従って、アラウイ教徒はスンニー派のシリア人からは、毛嫌いされており、情報機関や軍の幹部家族が、報復を受ける可能性は低くない。彼らが逃げられる唯一の隣国が、イスラエルなのだ。レバノンもイラクもヨルダンも、何処も彼らを歓迎はすまい。
そのため、イスラエル政府は既に、シリアのアラウイ教徒難民を受け入れる体制を、取り始めているようだ。アラウイ教徒難民を住ませるのは、イスラエルが占領しているシリア領のゴラン高原で、およそ45000人が流入して来ると予測しているようだ。

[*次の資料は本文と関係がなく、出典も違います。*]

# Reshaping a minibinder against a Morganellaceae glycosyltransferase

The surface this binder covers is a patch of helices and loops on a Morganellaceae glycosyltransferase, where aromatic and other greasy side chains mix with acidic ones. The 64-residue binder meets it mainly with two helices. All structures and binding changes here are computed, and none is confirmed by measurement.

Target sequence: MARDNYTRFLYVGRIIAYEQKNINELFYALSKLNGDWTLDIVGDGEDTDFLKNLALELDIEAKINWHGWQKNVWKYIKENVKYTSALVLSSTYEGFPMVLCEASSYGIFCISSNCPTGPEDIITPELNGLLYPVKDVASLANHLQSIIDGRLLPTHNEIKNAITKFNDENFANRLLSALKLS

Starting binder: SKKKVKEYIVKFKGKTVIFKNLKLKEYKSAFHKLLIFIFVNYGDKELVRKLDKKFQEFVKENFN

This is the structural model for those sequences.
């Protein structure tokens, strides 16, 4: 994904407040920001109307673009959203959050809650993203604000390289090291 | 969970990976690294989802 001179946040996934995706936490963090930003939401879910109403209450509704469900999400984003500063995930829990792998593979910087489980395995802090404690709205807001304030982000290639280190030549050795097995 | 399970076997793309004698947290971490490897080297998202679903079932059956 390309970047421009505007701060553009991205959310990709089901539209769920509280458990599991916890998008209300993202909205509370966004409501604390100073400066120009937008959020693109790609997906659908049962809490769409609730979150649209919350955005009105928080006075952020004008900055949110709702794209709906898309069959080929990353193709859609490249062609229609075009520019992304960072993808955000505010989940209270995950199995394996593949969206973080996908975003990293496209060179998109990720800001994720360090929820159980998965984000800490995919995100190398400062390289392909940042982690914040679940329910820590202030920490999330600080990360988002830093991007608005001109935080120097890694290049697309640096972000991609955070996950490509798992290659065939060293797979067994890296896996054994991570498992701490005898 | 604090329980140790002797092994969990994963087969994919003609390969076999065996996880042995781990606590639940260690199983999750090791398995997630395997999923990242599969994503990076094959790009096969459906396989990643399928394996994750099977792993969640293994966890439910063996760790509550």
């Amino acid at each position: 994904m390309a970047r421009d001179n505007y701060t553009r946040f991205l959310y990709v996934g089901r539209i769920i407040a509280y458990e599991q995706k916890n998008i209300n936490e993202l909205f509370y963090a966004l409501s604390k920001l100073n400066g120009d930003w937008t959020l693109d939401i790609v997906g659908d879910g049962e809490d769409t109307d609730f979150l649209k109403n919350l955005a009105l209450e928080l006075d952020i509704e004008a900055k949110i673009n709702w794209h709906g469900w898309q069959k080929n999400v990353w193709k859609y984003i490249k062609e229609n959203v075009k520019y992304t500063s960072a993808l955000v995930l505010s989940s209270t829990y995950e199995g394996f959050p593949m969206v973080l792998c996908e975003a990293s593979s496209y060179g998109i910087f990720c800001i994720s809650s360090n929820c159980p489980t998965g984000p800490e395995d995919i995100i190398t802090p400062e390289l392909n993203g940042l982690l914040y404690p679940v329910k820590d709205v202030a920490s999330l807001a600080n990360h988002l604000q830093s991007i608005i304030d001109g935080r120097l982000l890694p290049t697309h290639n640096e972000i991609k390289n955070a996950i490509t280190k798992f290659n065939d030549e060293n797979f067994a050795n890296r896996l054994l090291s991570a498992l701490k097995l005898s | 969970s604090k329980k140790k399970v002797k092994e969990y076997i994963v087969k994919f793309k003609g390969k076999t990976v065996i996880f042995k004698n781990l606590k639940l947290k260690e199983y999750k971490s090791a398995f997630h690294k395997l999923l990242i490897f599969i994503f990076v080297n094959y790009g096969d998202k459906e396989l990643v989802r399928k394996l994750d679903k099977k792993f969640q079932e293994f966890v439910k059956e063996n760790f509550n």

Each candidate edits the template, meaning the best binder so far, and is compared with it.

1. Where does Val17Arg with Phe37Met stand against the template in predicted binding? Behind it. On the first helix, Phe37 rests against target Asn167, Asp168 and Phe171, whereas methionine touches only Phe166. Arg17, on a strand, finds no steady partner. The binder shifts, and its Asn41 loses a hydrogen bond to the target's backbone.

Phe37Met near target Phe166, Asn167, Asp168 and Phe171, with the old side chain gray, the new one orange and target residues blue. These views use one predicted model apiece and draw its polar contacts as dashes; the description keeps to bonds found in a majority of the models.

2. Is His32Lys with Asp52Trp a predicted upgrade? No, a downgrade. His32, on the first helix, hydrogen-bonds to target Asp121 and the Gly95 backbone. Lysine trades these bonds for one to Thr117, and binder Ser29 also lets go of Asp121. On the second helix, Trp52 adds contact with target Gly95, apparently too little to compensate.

イスラエルはアラブのマイノリテイを受け入れ、それをアラブとの緊張で盾として使ってきている。例えばイスラエルで国籍を取得したドルーズ教徒(ゴラン高原に住んでいた人たちを中心に)を軍隊に入れ、パレスチナの取締りや戦闘に投入してきている。彼らはアラビア語が話せるので、極めて便利な存在となっている。
シリアのアラウイ教徒は、シリアの情報機関や、軍の幹部に多かったことから、イスラエルが彼らを受け入れることは、今後のアラブ対応の上で、極めて好都合であろう。彼らはシリアの軍事情報、兵器装備状況、軍事技術、作戦立案について、知っているばかりか、他のアラブの国々の軍事情報も、持っていよう。
私が考える程度のことは、イスラエルも考えていよう。イスラエルは常に不利な状況を、逆に利用して優位に立とう、と考えているということだ。アラブ諸国はシリアのアサド体制が崩壊することにより、イスラエルとの関係上、極めて不利な状況に追い込まれる、ということでもあるのだ。